Balancing health, cost and convenience in feeding infants and young children in Accra


The purpose of this study was to examine the potential of Maisoyforte 6-24, a new fortified, non-instant cereal for infants and young children (IYC), which was proposed by a local Ghanaian company to the Global Alliance for Improved Nutrition (GAIN) for start-up support.

The study report is based on data that were collected with the first draft of the modules of the Focused Ethnographic Study Protocol, which is a component of the APCCF (“Assessing the Potential of a Commercial Complementary Food). The latter is a tool that is being developed to provide GAIN with information that can be used to “assess market opportunities and infant young child feeding behaviour for potential GAIN-supported projects.” 

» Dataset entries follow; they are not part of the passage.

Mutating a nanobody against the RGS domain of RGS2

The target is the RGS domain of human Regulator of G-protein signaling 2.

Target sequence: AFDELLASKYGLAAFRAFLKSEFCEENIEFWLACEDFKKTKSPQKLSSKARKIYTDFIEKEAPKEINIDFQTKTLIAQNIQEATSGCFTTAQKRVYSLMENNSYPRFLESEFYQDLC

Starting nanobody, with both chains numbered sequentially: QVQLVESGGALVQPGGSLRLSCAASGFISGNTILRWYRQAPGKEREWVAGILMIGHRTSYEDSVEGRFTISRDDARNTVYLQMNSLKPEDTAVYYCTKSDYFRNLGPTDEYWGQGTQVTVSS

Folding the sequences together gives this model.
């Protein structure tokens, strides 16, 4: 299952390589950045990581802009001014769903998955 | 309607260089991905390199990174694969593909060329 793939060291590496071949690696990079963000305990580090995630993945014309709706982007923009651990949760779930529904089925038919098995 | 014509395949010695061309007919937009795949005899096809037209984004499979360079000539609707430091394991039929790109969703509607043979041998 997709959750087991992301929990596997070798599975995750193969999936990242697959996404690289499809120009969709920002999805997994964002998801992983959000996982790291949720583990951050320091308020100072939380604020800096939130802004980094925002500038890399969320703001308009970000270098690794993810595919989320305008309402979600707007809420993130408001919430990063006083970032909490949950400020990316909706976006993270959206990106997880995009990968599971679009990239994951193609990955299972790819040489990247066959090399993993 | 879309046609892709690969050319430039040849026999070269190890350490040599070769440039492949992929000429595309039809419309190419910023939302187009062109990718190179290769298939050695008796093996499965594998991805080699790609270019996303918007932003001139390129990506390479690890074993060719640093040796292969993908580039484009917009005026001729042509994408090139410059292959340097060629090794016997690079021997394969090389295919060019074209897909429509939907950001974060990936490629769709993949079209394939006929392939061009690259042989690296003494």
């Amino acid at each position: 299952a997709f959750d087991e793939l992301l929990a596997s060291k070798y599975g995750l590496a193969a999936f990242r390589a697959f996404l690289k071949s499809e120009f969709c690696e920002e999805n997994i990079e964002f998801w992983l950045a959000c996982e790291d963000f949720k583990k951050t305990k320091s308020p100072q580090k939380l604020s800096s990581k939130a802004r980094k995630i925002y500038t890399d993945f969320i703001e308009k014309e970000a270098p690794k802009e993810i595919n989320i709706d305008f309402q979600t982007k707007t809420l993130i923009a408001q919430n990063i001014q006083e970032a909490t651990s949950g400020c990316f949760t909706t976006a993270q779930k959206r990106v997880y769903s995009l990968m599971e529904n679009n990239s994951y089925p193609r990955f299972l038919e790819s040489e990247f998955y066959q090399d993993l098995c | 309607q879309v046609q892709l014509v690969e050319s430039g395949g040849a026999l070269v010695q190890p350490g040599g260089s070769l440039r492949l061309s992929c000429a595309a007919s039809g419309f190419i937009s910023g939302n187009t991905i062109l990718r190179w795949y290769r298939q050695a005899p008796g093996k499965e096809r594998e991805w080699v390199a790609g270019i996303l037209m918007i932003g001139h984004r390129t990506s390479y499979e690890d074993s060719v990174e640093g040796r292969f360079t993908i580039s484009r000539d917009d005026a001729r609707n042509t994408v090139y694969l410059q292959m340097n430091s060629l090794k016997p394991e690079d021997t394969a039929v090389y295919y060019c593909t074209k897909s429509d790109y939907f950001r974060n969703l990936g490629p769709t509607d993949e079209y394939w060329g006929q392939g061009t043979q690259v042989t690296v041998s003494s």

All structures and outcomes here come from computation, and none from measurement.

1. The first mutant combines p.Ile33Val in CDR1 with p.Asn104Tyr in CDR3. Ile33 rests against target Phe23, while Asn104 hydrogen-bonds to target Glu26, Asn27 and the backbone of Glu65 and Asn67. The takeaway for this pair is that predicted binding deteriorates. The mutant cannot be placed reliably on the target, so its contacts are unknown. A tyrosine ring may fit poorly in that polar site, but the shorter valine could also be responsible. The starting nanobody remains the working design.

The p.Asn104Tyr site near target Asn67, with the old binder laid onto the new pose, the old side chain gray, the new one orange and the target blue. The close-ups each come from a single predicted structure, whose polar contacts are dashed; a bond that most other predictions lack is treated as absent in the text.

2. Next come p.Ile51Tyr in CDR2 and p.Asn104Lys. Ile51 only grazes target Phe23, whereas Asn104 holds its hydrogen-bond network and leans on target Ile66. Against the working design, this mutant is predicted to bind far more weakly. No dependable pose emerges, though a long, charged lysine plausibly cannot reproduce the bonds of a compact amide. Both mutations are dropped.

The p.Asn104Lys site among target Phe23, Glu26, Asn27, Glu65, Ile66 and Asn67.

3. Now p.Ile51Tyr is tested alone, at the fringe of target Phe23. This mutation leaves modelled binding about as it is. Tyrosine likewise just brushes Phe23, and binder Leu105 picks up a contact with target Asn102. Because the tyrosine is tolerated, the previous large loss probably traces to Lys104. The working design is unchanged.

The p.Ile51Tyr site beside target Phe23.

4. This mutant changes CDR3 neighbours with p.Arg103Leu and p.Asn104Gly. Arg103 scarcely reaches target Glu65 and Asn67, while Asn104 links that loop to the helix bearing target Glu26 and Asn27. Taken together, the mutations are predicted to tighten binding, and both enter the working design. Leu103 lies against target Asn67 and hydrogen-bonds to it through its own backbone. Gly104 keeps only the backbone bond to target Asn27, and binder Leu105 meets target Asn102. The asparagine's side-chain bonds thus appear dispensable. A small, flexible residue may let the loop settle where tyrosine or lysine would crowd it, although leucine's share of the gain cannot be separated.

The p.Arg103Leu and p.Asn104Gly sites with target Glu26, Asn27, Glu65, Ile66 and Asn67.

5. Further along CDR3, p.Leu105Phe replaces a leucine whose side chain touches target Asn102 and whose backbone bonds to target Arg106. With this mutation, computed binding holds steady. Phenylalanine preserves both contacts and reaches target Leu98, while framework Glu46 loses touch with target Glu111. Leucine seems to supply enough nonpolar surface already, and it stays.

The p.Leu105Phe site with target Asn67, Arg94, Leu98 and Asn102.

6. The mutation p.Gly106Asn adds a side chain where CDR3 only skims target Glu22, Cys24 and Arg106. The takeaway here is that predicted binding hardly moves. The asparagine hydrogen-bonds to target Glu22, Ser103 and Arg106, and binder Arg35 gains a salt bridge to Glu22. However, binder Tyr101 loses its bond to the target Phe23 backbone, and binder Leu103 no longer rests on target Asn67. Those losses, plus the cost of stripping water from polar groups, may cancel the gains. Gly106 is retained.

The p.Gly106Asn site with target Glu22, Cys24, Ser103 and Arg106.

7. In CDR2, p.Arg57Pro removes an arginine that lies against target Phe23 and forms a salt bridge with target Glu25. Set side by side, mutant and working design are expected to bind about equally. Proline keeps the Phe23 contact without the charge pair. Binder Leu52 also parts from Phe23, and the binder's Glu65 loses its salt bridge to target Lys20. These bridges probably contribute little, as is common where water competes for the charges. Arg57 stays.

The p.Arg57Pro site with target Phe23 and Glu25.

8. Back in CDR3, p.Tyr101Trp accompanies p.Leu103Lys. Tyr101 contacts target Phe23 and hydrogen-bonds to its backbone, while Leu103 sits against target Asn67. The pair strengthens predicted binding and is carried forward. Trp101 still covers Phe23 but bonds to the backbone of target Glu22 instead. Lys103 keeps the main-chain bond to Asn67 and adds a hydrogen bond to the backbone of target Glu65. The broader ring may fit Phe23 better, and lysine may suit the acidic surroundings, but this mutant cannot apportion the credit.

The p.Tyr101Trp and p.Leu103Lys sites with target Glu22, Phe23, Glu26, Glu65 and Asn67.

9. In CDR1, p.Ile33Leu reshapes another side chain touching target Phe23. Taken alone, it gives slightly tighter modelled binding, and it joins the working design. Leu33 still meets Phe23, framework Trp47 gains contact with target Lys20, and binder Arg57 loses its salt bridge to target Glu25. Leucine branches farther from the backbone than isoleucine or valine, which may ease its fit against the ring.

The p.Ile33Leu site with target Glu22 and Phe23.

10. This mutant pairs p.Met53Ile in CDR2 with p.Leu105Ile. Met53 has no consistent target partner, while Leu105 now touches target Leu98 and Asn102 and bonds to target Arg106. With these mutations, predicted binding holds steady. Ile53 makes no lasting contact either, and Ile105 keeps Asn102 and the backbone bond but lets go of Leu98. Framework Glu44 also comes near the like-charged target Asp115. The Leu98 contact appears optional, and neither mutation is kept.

The study was conducted in greater Accra, in 8 urban and peri-urban communities representing a range from very poor families to families with more stable, but non-salaried, sources of income. In addition to extensive mixed method interviews with 30 mothers of IYC 6-24 months of age, sub-studies were conducted with street vendors (producers/sellers) of ready-to-eat household foods, owners of kiosks and stores that sell IYC food products, and crèches where IYC are taken for care when mothers work outside the home and do not take their infants with them.

The study found that proposed non-instant Mysoyforte 6-24 is unlikely to be successful. However, it is probable that an instant, fortified cereal, sold in small packets, and at a lower price than the current multi-national product, and with equal organoleptic properties, could, if effectively promoted, be a viable, commercial success.